§ **WORK TO COMPLETE**
Your job is to retype all of the data word for word, leaving every image out.

§ **SOURCE DATA**
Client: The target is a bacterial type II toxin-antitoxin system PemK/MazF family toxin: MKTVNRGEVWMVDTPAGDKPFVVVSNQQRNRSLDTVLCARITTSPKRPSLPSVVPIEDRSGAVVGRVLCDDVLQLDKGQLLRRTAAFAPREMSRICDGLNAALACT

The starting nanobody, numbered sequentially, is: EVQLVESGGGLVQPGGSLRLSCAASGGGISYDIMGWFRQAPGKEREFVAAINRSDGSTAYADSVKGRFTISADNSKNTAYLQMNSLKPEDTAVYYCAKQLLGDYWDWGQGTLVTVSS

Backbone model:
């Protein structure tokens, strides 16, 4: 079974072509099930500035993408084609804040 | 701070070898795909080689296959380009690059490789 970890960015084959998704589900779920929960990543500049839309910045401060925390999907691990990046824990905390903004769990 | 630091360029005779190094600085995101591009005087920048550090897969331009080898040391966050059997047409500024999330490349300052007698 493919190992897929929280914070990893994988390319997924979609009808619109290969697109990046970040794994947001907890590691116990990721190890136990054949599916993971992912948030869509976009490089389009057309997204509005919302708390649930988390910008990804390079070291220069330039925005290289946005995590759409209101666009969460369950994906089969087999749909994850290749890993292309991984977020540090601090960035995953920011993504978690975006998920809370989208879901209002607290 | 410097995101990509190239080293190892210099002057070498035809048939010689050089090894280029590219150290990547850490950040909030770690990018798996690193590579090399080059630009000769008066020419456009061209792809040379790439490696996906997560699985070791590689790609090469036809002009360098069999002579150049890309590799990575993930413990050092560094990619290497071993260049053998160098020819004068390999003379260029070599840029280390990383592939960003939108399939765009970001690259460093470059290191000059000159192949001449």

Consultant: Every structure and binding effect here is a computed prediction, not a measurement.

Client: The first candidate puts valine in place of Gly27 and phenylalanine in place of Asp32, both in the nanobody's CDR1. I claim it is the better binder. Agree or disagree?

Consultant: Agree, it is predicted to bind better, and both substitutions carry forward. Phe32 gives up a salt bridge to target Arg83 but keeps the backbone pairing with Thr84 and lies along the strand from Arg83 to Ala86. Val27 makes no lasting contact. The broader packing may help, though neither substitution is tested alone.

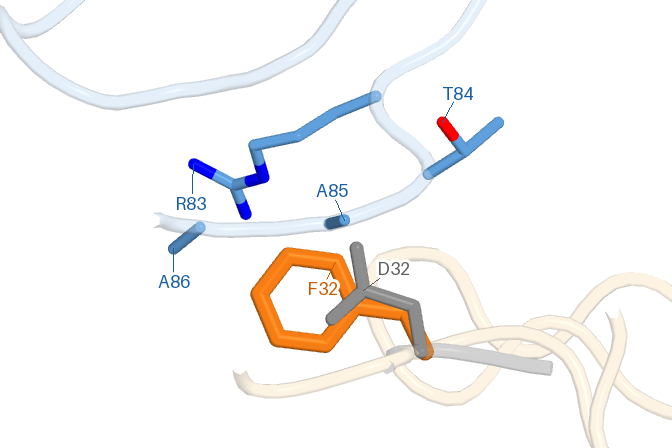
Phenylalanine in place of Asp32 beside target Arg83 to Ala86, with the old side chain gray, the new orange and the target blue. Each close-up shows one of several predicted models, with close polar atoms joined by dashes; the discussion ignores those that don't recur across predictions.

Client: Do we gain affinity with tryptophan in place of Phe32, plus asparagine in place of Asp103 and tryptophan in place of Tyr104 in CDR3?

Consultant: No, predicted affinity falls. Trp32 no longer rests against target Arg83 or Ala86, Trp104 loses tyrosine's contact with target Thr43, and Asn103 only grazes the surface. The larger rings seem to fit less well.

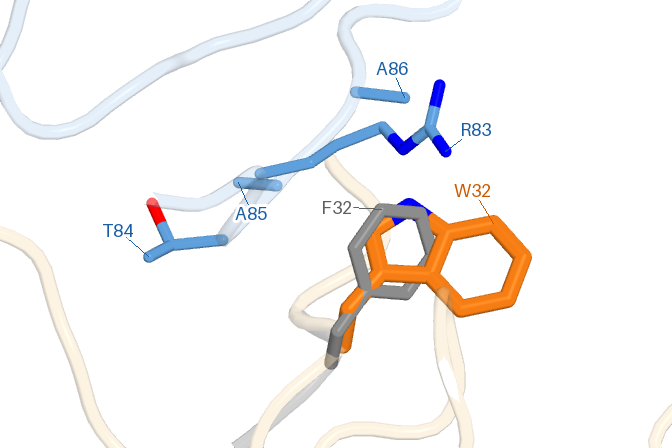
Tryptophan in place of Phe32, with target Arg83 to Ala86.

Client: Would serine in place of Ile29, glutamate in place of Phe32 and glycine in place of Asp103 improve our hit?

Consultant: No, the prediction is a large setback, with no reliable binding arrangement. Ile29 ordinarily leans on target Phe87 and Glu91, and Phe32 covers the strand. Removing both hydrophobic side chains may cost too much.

§ **SOLUTION**
Client: The target is a bacterial type II toxin-antitoxin system PemK/MazF family toxin: MKTVNRGEVWMVDTPAGDKPFVVVSNQQRNRSLDTVLCARITTSPKRPSLPSVVPIEDRSGAVVGRVLCDDVLQLDKGQLLRRTAAFAPREMSRICDGLNAALACT

The starting nanobody, numbered sequentially, is: EVQLVESGGGLVQPGGSLRLSCAASGGGISYDIMGWFRQAPGKEREFVAAINRSDGSTAYADSVKGRFTISADNSKNTAYLQMNSLKPEDTAVYYCAKQLLGDYWDWGQGTLVTVSS

Backbone model:
């Protein structure tokens, strides 16, 4: 079974072509099930500035993408084609804040 | 701070070898795909080689296959380009690059490789 970890960015084959998704589900779920929960990543500049839309910045401060925390999907691990990046824990905390903004769990 | 630091360029005779190094600085995101591009005087920048550090897969331009080898040391966050059997047409500024999330490349300052007698 493919190992897929929280914070990893994988390319997924979609009808619109290969697109990046970040794994947001907890590691116990990721190890136990054949599916993971992912948030869509976009490089389009057309997204509005919302708390649930988390910008990804390079070291220069330039925005290289946005995590759409209101666009969460369950994906089969087999749909994850290749890993292309991984977020540090601090960035995953920011993504978690975006998920809370989208879901209002607290 | 410097995101990509190239080293190892210099002057070498035809048939010689050089090894280029590219150290990547850490950040909030770690990018798996690193590579090399080059630009000769008066020419456009061209792809040379790439490696996906997560699985070791590689790609090469036809002009360098069999002579150049890309590799990575993930413990050092560094990619290497071993260049053998160098020819004068390999003379260029070599840029280390990383592939960003939108399939765009970001690259460093470059290191000059000159192949001449």

Consultant: Every structure and binding effect here is a computed prediction, not a measurement.

Client: The first candidate puts valine in place of Gly27 and phenylalanine in place of Asp32, both in the nanobody's CDR1. I claim it is the better binder. Agree or disagree?

Consultant: Agree, it is predicted to bind better, and both substitutions carry forward. Phe32 gives up a salt bridge to target Arg83 but keeps the backbone pairing with Thr84 and lies along the strand from Arg83 to Ala86. Val27 makes no lasting contact. The broader packing may help, though neither substitution is tested alone.

Phenylalanine in place of Asp32 beside target Arg83 to Ala86, with the old side chain gray, the new orange and the target blue. Each close-up shows one of several predicted models, with close polar atoms joined by dashes; the discussion ignores those that don't recur across predictions.

Client: Do we gain affinity with tryptophan in place of Phe32, plus asparagine in place of Asp103 and tryptophan in place of Tyr104 in CDR3?

Consultant: No, predicted affinity falls. Trp32 no longer rests against target Arg83 or Ala86, Trp104 loses tyrosine's contact with target Thr43, and Asn103 only grazes the surface. The larger rings seem to fit less well.

Tryptophan in place of Phe32, with target Arg83 to Ala86.

Client: Would serine in place of Ile29, glutamate in place of Phe32 and glycine in place of Asp103 improve our hit?

Consultant: No, the prediction is a large setback, with no reliable binding arrangement. Ile29 ordinarily leans on target Phe87 and Glu91, and Phe32 covers the strand. Removing both hydrophobic side chains may cost too much.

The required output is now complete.